*Work required*. Scan the records for the string "patch" and copy every line that holds it.
#### Data to examine ####
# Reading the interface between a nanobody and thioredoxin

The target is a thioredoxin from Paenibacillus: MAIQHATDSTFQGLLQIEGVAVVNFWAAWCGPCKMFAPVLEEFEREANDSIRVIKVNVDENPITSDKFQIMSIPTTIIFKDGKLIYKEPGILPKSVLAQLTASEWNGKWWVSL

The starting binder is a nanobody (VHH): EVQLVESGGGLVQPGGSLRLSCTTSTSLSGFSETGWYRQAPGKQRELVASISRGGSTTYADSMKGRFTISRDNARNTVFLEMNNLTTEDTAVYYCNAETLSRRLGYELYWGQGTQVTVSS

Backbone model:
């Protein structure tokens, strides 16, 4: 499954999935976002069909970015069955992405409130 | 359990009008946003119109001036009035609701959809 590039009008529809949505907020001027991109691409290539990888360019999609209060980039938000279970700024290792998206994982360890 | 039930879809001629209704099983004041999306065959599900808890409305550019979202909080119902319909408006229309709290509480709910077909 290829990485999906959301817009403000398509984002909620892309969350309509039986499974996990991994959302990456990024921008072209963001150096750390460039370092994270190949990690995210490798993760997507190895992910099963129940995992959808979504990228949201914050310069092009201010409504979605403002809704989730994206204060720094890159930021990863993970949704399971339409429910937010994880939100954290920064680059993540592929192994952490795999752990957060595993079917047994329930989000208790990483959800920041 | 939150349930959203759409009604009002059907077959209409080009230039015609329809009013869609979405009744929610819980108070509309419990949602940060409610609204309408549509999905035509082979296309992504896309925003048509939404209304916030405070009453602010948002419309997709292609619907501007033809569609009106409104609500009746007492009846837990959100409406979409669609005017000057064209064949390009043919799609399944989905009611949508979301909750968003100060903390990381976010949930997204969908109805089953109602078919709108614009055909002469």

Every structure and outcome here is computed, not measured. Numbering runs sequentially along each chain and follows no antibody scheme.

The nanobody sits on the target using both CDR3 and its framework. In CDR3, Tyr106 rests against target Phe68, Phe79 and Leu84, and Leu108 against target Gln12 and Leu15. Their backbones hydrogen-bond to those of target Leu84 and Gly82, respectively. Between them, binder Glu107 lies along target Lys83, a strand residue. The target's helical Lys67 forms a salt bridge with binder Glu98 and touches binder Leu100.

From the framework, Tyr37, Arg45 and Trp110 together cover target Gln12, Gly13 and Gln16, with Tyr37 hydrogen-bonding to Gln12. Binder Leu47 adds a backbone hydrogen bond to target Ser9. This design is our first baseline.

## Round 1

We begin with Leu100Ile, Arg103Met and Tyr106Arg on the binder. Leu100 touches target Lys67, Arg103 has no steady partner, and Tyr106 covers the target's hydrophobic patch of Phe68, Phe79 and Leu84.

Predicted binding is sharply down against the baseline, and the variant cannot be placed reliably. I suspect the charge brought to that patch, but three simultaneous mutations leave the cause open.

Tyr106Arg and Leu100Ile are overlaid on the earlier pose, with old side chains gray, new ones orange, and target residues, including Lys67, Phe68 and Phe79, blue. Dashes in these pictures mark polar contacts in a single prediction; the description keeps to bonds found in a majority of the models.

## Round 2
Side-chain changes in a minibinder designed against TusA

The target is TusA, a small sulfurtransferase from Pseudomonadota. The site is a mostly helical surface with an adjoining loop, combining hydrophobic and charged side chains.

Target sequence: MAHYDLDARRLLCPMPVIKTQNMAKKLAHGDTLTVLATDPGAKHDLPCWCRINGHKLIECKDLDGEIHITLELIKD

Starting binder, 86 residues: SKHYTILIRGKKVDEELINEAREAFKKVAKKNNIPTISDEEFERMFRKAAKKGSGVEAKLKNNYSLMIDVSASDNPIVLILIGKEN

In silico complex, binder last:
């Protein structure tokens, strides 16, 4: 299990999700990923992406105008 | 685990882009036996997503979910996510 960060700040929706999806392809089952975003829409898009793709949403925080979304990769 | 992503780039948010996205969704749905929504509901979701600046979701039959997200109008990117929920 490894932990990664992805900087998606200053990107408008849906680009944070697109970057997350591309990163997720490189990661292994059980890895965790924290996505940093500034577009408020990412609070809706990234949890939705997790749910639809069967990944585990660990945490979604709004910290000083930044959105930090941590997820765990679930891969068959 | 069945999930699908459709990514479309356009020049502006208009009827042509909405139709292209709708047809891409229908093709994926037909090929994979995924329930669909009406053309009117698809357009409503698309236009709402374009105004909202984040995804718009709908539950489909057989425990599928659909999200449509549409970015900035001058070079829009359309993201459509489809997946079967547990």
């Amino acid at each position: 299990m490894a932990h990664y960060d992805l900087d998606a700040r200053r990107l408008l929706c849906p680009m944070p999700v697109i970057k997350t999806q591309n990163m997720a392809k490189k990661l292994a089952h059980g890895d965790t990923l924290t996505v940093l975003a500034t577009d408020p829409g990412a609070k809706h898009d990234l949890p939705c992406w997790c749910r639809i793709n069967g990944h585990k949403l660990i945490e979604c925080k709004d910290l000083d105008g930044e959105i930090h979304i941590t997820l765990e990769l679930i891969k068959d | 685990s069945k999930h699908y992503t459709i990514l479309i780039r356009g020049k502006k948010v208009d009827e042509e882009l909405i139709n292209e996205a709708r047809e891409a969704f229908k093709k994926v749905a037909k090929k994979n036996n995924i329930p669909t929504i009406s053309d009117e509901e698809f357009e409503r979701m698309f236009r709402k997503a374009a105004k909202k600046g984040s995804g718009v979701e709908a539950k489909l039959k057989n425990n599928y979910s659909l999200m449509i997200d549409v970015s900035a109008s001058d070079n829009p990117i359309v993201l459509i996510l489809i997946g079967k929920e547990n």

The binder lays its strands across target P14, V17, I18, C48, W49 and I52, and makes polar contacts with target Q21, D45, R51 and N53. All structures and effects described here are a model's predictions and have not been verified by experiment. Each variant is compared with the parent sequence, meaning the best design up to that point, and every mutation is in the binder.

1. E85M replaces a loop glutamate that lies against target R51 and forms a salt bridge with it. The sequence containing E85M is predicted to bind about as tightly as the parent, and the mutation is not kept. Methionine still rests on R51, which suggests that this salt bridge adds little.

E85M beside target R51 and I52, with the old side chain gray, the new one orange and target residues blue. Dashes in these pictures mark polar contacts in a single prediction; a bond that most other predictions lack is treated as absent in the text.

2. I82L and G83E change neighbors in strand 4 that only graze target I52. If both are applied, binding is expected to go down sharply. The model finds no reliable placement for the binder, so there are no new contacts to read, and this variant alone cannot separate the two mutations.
####
*Solution to this exercise*.
We begin with Leu100Ile, Arg103Met and Tyr106Arg on the binder. Leu100 touches target Lys67, Arg103 has no steady partner, and Tyr106 covers the target's hydrophobic patch of Phe68, Phe79 and Leu84.
Predicted binding is sharply down against the baseline, and the variant cannot be placed reliably. I suspect the charge brought to that patch, but three simultaneous mutations leave the cause open.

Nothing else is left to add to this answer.